Au plan vocal, le rôle de cette Elisabetta vieillissante, qui semble anticiper l’ambitus et les audaces de l’Abigaille verdienne, culmine à l’extrême de l’esthétique de Donizetti par les exigences de sa tessiture – du si bémol grave au contre-ut – et de la projection de l’émission, comme de la virtuosité, du soprano drammatico d’agilità et de ses sauts d’octaves vertigineux. Ajoutons, pour faire bonne mesure, les récitatifs tendus et les cabalettes échevelées, à conjuguer avec les nuances du piano/forte et les cantabile spianato et di grazia.
Créatrice de ce fascinant personnage, Giuseppina Ronzi de Begnis, 37 ans à l’époque, n’en avait que 19 sous les traits de la première Rosina parisienne qu’elle incarnait naguère au Théâtre-Italien. Cette Susanna, cette Donna Anna de haut lignage, Norma plébiscitée, se voyait invitée à porter la couronne de l’infortunée reine d’Angleterre, après celle de -l’Écossaise Maria Stuarda, sa légendaire victime. Autre Anna mozartienne superlative, Giulia Grisi, reprenant aussitôt le rôle périlleux, offrait un profil vocal comparable, mais à quelques nuances près, éclairantes pour qui cherche à cerner la vocalité optimale d’un emploi entre tous redoutable.
Cette sublime et angélique Grisi, hier choisie par Bellini pour incarner Adalgisa, versus le sombre métal et le style agitato de Giuditta Pasta, venait certes de reprendre le flambeau de Norma, mais en bravant les doutes du compositeur quant à cette audace. Son Elvira d’I puritani, hier, ou sa future Norina de Don Pasquale, étaient alors mieux accordées à la lyre de ce soprano élégiaque que les trilles furieux des héritières d’Isabella Colbran.

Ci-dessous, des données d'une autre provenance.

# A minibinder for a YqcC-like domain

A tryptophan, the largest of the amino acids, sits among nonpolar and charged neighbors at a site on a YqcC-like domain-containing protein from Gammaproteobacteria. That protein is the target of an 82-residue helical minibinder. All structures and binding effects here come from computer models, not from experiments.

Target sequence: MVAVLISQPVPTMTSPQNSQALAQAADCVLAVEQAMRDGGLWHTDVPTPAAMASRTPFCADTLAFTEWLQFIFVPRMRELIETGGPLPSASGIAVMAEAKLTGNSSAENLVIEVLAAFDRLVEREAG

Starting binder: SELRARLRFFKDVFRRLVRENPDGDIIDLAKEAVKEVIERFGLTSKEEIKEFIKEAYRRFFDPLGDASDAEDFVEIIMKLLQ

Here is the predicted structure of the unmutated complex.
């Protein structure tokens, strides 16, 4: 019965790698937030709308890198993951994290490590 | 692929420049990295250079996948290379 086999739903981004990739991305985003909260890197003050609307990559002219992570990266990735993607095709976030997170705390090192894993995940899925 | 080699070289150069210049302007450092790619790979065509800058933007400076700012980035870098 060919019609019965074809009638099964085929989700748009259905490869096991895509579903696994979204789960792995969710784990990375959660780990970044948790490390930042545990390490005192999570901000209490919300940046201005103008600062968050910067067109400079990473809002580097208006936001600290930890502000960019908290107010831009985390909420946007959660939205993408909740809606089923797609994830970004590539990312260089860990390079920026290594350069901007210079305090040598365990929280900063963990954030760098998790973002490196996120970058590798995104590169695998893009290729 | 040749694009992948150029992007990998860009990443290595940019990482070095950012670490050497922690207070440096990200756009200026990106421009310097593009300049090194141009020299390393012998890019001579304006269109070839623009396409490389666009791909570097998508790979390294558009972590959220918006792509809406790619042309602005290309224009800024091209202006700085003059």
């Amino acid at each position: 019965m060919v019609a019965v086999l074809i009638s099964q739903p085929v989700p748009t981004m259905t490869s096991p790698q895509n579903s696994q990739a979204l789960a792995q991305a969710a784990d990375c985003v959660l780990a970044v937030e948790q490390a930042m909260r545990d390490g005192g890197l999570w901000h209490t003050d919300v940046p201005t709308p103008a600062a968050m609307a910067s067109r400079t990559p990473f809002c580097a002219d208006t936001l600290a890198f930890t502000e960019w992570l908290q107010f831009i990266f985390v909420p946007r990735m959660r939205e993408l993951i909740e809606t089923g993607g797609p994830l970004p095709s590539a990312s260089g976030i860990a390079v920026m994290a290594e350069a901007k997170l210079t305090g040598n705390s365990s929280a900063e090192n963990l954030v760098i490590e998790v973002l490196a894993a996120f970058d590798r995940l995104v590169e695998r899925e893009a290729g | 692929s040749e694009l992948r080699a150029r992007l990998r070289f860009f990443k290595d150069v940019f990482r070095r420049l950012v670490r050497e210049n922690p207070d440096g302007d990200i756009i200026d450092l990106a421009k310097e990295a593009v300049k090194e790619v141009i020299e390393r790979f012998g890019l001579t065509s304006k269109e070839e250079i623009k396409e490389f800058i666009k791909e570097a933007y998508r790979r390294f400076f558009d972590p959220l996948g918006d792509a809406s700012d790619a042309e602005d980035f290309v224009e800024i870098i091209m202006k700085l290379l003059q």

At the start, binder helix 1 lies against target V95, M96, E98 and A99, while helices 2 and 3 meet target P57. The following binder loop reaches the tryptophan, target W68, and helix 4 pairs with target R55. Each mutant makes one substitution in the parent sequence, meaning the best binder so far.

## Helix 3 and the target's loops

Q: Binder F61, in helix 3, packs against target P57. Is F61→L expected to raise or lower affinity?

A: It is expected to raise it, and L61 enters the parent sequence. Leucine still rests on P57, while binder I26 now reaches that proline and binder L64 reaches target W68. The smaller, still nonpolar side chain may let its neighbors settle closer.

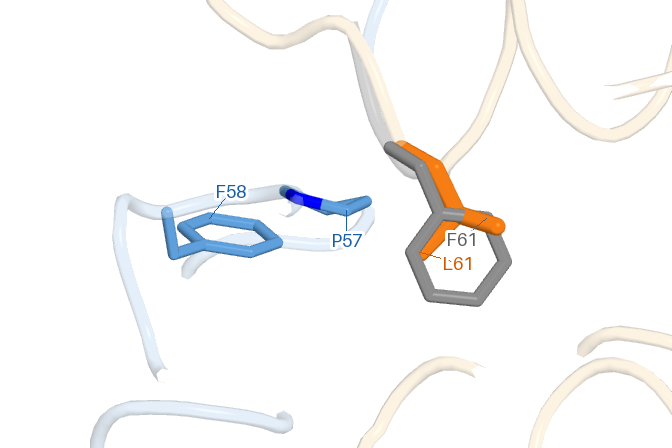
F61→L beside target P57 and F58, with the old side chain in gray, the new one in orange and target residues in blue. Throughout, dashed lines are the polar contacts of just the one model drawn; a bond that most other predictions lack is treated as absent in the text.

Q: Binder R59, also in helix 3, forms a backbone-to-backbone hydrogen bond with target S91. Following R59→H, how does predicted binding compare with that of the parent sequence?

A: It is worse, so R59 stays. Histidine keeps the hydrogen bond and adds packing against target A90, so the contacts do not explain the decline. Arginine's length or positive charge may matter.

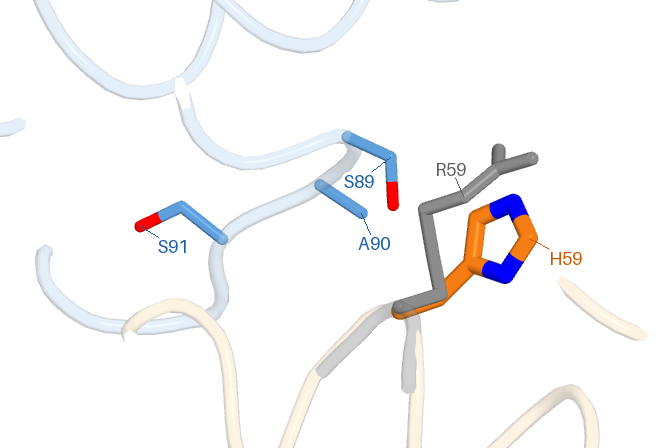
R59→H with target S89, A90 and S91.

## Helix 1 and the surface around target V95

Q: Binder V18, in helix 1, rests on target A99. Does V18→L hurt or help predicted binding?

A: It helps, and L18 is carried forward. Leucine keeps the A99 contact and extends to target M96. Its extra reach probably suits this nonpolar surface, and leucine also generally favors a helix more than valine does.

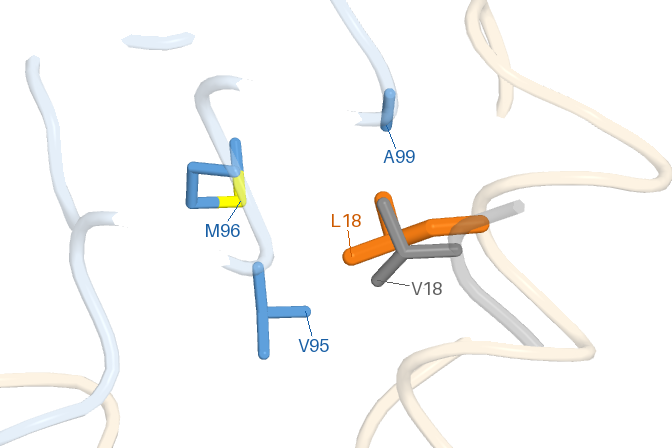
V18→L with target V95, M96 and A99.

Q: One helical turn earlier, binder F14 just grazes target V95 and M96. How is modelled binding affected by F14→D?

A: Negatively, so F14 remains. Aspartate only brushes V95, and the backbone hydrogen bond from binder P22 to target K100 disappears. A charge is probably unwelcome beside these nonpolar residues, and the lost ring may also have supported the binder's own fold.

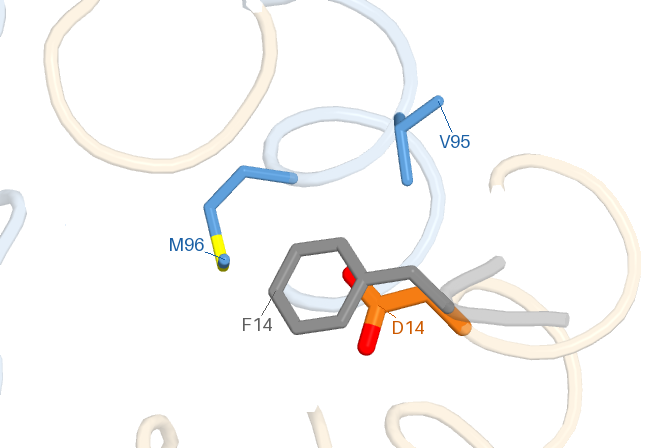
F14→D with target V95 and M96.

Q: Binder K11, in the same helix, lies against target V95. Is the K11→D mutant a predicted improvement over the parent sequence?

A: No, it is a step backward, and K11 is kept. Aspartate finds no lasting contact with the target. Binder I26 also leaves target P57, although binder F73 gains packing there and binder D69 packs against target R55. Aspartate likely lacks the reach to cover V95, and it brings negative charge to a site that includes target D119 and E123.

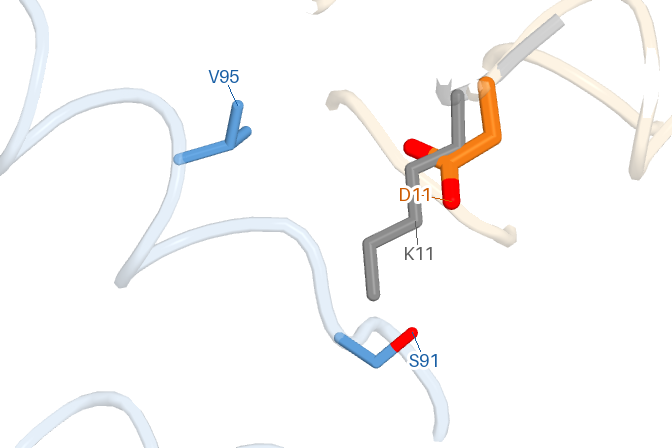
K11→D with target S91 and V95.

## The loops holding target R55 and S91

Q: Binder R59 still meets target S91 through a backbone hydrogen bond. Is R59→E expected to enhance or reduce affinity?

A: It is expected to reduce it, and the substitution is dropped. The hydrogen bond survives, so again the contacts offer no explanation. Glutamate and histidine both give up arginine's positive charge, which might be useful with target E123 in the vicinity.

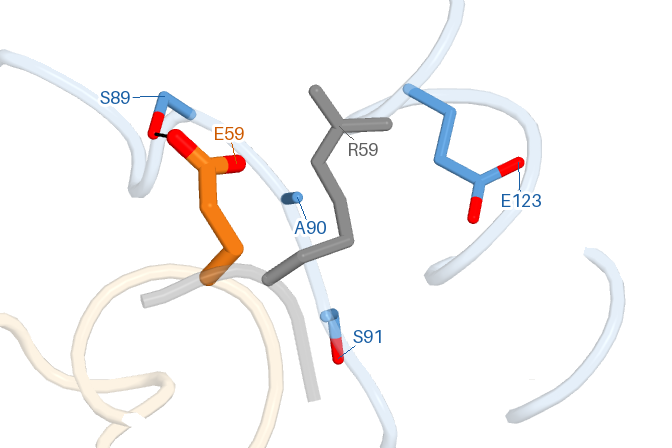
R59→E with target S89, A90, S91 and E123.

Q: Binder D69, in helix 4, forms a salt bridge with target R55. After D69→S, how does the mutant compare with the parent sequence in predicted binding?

Reste que Donizetti, s’il exigeait de sa reine Tudor toute la raucité vengeresse de la femme trahie par un galant de trente ans son cadet, savait pouvoir compter sur la fluidité extatique qu’une Ronzi de Begnis ou l’insurpassable Grisi sauraient prêter aux épanchements amoureux de sa créature. À trop vouloir tirer sur les deux extrémités de cet arc expressif, il rendit l’exécution de Roberto Devereux terriblement ardue, y compris pour les plus aguerries de nos divas. Maria Callas, dont le soprano sfogato, mis au service d’Anna Bolena en 1957, avait initié la « Donizetti Renaissance », n’eut pas l’occasion de s’y mesurer, laissant ce soin à la très éclectique Leyla Gencer, lors de la redécouverte de l’opéra, en 1964, sur les lieux de sa création.